Except…if you have special needs that make loud noises, weird lights, crowds, and other big event characteristics really hard, not to mention the gross motor planning required.

My younger son loves Jewish traditions and celebrations. He has confused many non-Jews by wishing them a mazel tov, a shanah tova, a Shabbat Shalom or a yasher koach. He chants blessings and prayers under his breath. And I believe he is the only child at our temple who prefers to not leave Saturday morning services to roam the halls.

But the evening parties, they are more like a disco than a service. It is hard to even enter the party room for him—let alone join in. For a long time, we did not bring him or his twin sister to the big, loud parties. I told people they were too young. Except she was not too young. That fact was obvious—within moments of entering her first party, she was in front of the DJ booth and following along with the dancers. (She then won me the fuzzy pink dice that hang from my rearview mirror on that dance floor.)

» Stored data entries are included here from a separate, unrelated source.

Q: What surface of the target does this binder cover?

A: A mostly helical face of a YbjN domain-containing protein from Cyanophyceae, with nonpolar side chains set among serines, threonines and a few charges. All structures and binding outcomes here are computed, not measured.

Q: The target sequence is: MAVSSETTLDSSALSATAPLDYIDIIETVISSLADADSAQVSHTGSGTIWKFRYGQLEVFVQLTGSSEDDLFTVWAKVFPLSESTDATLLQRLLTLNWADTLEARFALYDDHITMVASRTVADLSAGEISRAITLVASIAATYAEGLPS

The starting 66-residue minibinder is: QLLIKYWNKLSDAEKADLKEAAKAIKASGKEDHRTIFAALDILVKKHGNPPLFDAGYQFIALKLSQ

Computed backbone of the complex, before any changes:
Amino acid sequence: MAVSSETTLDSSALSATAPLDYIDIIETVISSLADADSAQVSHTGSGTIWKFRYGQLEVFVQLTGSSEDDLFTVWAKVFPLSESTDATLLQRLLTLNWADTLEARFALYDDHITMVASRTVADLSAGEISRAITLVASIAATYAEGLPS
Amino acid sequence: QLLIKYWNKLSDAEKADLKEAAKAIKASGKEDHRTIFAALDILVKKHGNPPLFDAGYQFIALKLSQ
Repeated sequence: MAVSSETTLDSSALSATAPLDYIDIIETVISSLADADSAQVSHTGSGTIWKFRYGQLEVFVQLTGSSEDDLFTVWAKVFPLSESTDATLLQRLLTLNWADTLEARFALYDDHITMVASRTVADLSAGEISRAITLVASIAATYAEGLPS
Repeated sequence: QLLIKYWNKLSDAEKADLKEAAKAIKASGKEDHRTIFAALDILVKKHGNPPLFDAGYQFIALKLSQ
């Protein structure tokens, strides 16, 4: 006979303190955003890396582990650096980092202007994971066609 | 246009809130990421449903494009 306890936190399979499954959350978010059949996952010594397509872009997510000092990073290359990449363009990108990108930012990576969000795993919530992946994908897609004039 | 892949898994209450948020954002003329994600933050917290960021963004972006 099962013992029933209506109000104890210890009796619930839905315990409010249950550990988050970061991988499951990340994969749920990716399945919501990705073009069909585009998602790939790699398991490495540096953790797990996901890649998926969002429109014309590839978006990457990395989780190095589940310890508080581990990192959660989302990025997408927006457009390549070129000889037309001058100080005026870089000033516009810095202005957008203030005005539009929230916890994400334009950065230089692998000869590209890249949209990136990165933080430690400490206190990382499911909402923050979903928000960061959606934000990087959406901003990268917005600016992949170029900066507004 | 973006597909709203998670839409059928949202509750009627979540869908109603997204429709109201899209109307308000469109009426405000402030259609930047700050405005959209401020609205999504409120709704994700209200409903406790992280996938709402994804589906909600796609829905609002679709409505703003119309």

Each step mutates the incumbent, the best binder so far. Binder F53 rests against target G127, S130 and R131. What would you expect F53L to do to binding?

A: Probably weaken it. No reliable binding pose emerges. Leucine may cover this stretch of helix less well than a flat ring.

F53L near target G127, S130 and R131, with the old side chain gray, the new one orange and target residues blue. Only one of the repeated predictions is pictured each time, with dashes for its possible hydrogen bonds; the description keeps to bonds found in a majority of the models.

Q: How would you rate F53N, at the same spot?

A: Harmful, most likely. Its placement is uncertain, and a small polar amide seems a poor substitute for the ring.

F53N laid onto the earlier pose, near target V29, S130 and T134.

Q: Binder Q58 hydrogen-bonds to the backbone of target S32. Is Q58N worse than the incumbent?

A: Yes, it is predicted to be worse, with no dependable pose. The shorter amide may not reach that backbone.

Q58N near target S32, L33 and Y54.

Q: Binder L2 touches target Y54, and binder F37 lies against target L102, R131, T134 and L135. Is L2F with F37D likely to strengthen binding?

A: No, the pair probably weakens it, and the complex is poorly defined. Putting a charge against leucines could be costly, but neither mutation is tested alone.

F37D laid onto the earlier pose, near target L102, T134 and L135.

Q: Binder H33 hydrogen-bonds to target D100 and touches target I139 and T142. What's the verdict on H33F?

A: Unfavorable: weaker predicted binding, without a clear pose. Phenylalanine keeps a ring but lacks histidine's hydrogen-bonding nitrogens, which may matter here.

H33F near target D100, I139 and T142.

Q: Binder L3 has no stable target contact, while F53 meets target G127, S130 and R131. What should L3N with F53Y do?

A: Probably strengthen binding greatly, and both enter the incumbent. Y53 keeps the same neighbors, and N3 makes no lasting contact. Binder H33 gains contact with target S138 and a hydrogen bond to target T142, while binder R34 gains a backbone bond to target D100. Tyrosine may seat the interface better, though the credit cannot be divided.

The parents of children with special needs talk about “inchstones.” We should celebrate the small moments of victory instead of mourning the big things that are out of reach. This always feels especially difficult because my child with special needs has a twin, a mirror of all the things he cannot do. And it is inversely difficult to celebrate her milestones when he is so far behind.  

A friend who has two children, one of whom has special needs, once told me that it helps her to think about it as a journey with two different paths. Sometimes one child’s path is far from the other’s, sometimes they travel together, but they are both moving toward something. Years later, I still try to see our paths.

It may have taken my son years of hiding in the hallways at bar and bat mitzvah parties, wearing his goofy noise-canceling headphones, playing on my husband’s phone to distract himself, but inch by inch, he followed his sister onto that dance floor.

About a week ago, our whole family was at a bar mitzvah party and he danced the hora. He let the director of the Hebrew school grab his hand and pull him in. The dance floor was crowded and loud and crazy—but he did it. I have never celebrated a hora more.  

The bar mitzvah was for a Hebrew school classmate of his older brother, the mother is a lovely friend, the father grew up on the same street as my husband, and this was the celebration that he danced the hora. May it be the first of many.